* [REQUIREMENT]:
The string "alone" may appear in lines of the entries below. Report how many lines hold it, with only the number.

[Extracted data entries]
==*==
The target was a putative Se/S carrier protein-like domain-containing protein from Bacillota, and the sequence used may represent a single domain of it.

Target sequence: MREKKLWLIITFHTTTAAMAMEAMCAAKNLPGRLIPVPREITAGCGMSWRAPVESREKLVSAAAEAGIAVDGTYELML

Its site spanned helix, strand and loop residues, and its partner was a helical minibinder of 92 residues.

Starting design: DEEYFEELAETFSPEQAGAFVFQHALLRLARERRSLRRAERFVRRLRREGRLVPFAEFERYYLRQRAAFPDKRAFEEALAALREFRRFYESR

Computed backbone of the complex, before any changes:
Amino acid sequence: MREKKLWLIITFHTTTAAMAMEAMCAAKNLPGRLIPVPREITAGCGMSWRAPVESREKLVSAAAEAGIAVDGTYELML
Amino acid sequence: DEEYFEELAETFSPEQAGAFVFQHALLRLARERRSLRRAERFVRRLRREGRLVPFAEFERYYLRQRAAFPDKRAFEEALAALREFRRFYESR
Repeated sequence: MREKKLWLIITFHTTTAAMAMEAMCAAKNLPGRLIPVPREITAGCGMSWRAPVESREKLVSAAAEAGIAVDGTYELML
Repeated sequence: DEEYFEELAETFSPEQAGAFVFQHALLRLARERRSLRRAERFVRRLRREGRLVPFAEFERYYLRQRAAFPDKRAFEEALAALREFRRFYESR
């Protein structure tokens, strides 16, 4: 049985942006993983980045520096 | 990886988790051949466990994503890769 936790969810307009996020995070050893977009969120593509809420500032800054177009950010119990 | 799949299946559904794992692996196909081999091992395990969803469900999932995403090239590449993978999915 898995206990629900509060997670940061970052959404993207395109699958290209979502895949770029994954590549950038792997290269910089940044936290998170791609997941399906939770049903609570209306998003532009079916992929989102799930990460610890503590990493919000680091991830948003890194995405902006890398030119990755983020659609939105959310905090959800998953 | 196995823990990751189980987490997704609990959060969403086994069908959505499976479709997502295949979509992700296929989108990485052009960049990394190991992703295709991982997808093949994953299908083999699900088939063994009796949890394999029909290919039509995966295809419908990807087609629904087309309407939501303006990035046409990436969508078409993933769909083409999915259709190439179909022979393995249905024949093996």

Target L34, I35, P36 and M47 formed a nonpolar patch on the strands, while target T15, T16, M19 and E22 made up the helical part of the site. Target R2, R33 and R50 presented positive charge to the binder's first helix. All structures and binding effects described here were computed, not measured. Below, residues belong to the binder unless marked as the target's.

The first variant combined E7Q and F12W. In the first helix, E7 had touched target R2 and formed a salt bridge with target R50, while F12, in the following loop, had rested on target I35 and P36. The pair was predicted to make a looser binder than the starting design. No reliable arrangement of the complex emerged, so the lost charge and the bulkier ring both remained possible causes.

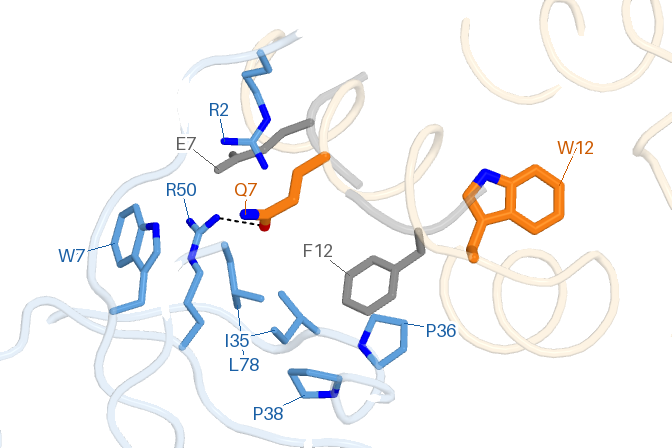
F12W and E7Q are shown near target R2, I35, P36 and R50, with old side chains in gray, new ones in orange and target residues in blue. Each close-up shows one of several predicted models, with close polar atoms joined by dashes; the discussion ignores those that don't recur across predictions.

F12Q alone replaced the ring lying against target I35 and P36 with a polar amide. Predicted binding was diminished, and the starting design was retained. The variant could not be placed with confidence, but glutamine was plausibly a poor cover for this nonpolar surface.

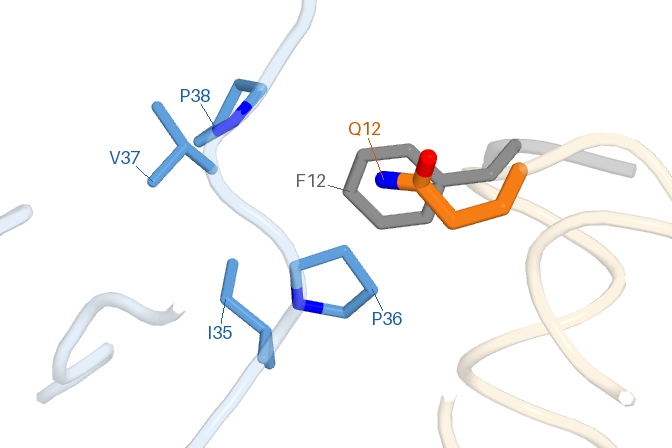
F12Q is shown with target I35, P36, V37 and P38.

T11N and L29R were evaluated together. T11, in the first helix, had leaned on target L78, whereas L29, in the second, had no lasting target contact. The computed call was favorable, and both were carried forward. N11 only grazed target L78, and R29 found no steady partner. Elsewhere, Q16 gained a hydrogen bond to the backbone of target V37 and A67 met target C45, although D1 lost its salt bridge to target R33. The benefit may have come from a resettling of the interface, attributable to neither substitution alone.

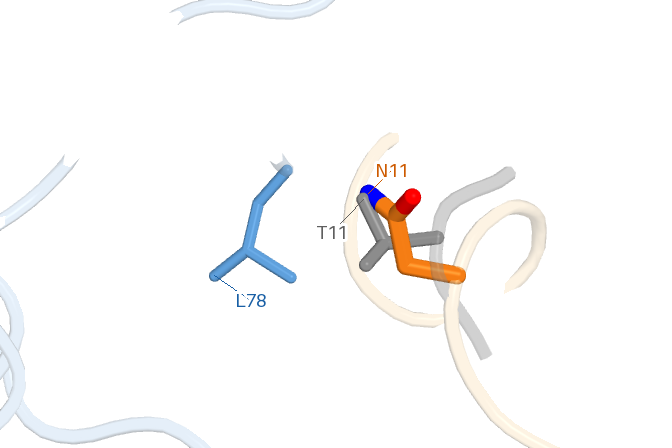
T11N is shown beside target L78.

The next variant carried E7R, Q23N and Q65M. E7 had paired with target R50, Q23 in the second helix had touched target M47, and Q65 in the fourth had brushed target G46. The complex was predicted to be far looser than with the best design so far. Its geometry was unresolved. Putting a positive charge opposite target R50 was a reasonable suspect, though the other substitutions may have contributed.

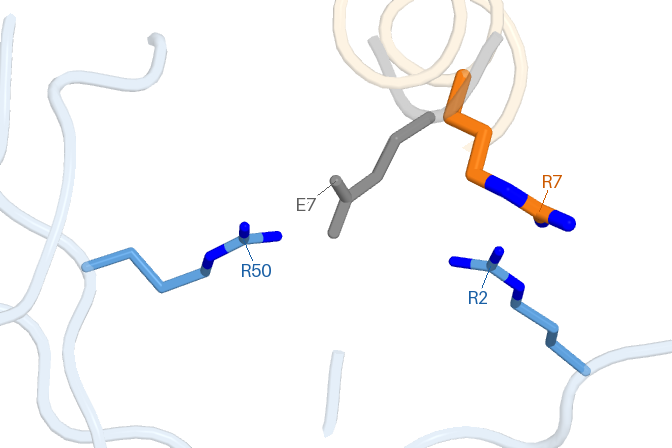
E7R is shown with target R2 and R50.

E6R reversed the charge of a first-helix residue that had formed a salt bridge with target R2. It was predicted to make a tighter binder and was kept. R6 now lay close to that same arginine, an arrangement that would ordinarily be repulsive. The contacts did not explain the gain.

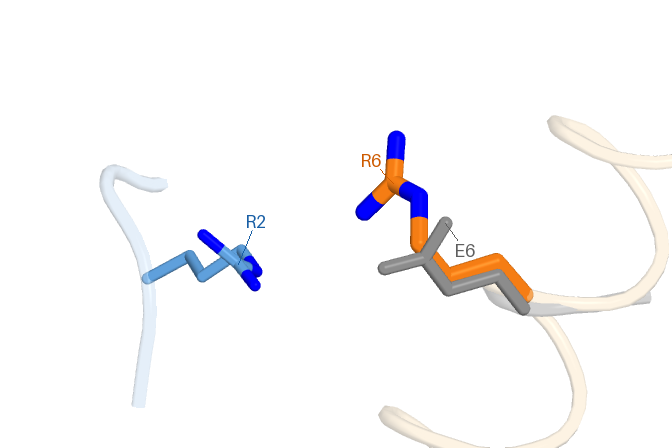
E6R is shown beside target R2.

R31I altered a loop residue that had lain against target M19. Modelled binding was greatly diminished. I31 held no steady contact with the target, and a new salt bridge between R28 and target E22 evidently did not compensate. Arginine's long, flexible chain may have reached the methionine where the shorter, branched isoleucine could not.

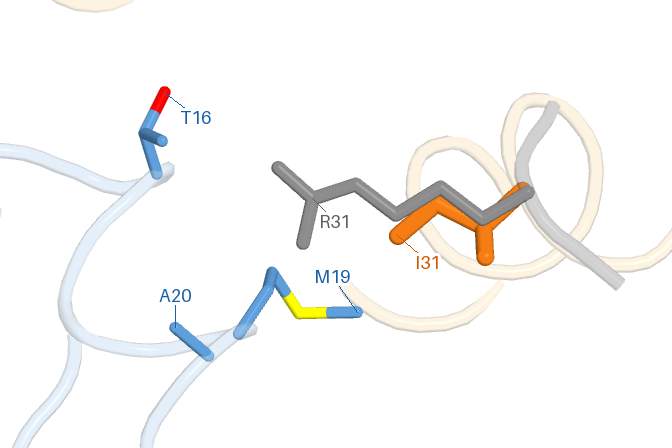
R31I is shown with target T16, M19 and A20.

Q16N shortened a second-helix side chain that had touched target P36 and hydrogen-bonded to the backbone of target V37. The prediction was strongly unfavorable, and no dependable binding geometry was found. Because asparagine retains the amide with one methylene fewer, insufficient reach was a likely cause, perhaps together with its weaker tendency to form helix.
==*==
* [ANSWER BOX]:
2